Quelle: Roger Dietze

Trebsen/Altenhain. Einen Auszug aus ihrem künstlerischen Schaffen präsentiert die 43-jährige Wahl-Stuttgarterin, die nach wie vor enge Verbindungen zu ihrer russischen Heimat hält, noch bis zum 20. Oktober auf Schloss Altenhain.

Schwerpunkte der Schau stellen neben der Stillleben- und Landschaftsmalerei Porträts aus der Zirkuswelt dar. Eine Welt, die ihr, wie die Künstlerin bekennt, als Kind eine überaus fremde gewesen sei. "Ich glaubte, dass der Zirkus eine einfache, abgeschmackte und grausame Kunstform sei, bei der Tiere gequält werden, wenig lustige Clowns ihr Publikum zum Lachen zu bringen versuchen und sich Artisten in vulgären Kostümen verrenken", so Simonenko. Mit zunehmendem Alter indes habe sie aber verstanden, dass es sich beim Zirkus um eine groteske Abbildung unseres Lebens handele.

"Malerisch, naiv und charmant erzählt der Zirkus von der Komik und Tragik unseres Lebens", so die Künstlerin, deren Bilder in zahlreichen Besuchen des St.

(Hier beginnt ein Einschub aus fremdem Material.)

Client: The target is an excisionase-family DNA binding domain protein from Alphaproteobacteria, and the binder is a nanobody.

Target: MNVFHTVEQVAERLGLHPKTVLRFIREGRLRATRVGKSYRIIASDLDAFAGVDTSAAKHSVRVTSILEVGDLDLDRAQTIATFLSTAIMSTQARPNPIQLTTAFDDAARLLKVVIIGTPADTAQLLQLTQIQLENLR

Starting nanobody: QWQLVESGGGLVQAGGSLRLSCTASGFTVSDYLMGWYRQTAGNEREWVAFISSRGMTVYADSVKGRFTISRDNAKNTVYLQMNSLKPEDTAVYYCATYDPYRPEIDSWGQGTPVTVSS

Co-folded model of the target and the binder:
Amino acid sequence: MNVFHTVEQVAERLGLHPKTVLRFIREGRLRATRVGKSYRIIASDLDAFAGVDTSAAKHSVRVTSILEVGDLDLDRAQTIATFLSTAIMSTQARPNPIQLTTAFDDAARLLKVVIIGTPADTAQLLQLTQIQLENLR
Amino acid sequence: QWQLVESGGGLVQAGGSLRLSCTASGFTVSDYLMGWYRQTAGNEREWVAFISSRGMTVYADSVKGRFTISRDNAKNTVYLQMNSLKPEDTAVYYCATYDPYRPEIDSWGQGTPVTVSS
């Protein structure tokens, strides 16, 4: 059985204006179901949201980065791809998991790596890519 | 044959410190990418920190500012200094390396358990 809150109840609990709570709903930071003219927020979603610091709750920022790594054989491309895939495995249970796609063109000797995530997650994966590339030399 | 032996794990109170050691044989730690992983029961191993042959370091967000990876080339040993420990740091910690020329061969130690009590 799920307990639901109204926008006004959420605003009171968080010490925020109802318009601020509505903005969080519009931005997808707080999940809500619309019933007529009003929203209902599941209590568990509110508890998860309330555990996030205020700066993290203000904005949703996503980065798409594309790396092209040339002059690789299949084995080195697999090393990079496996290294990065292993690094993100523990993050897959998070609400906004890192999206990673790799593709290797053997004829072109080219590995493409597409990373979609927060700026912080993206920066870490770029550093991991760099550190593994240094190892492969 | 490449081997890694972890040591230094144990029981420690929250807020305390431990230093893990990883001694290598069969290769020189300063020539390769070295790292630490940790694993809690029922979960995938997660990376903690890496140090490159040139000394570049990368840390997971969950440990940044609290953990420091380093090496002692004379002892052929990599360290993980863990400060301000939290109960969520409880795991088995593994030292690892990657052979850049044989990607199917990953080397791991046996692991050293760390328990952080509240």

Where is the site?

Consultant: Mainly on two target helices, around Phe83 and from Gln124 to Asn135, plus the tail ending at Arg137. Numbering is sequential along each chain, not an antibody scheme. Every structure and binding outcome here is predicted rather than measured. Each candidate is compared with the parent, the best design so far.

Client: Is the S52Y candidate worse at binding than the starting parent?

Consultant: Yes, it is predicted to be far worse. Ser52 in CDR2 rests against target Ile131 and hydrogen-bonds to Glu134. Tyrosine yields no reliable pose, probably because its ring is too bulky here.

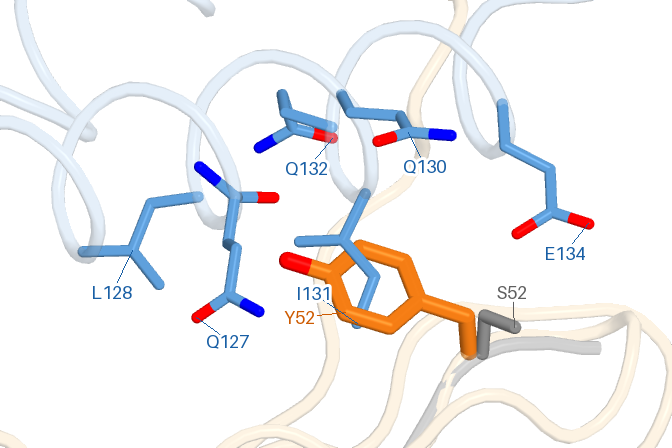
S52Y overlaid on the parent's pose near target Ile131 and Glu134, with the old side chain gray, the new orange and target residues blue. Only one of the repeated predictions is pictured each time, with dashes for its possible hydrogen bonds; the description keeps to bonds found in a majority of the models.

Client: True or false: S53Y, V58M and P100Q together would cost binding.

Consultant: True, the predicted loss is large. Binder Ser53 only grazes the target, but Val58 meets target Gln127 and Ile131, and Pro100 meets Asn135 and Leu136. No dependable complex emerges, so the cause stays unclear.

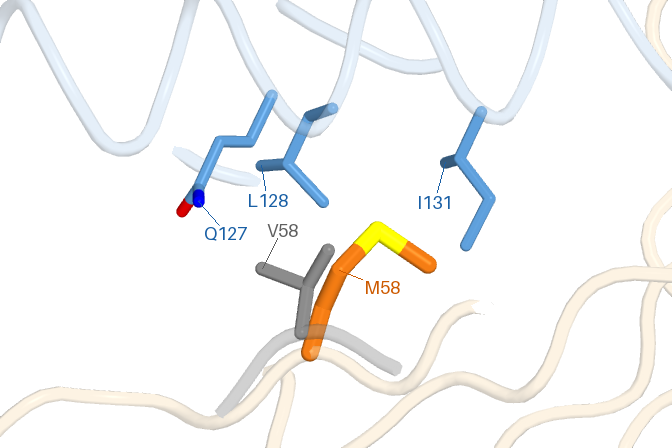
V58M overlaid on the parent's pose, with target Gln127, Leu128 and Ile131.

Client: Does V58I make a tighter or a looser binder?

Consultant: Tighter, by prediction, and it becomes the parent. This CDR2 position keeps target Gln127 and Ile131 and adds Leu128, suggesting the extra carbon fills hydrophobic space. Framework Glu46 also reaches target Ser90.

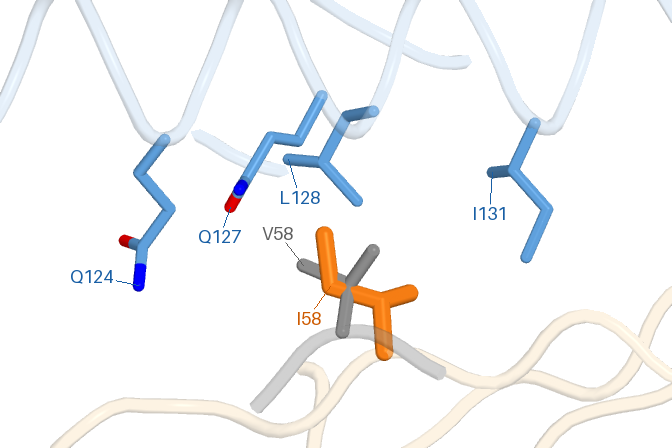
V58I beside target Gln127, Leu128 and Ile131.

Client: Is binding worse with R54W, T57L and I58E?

Petersburger Zirkus', des französischen Cirque du Soleil sowie des Varietés entstanden. Eingeflossen seien diese Eindrücke unter anderem in das auch in Altenhain zu sehende Bild "Zirkusmädchen", dessen Entstehen zudem von den Liedern des russisch-französischen Chansoniers Alexander Wertinskii inspiriert worden sei. "Nach seiner, der Oktoberrevolution folgenden Emigration nach Paris schrieb er sehr viele Lieder über die Welt des Varietés und des Kabaretts, die voll von Herzlichkeit, Sanftheit, Liebe und Traurigkeit sowie der Frage nach dem Sinn des Lebens, aber stets auch verbunden mit einem Schuss Humor sind."

Natalia Simonenko wiederum, dies bescheinigen ihr zumindest Kunstkritiker, besitze mit ihrem Wissen um die malerische Wirkung, die entsprechende darstellerische Kraft sowie die handwerkliche Souveränität, die Voraussetzungen, um diese facettenreiche Welt künstlerisch einzufangen. Ihr dabei von hohem Nutzen sei ihre Affinität zu unterschiedlichen Arten von Kunst außer der Malerei: zum Tanz, zur Musik und zum Theater. Im Ergebnis würden ihre Bilder über "die Oberflächlichkeit des Schönen" hinausreichen und den Betrachter respektive die Betrachterin berühren.

Gleichwohl sei es, wie Kerstin Herrlich im Rahmen der Vernissage am vergangenen Sonntag darlegte, insbesondere in Leipzig kein einfaches Unterfangen, Natalia Simonenkos Kunst in Galerien zu platzieren. "Leipzig ist sehr stark von der Leipziger Schule geprägt, entsprechend schwer tut man sich, anders geartete Kunst wie im Falle Natalia Simonenkos klassischer Malerei zu präsentieren." Die Ausstellung ist jeweils sonntags zwischen 14 und 18 Uhr während der Öffnungszeiten des Cafés oder nach vorheriger Anmeldung unter Telefon 034383/62 99 93 geöffnet.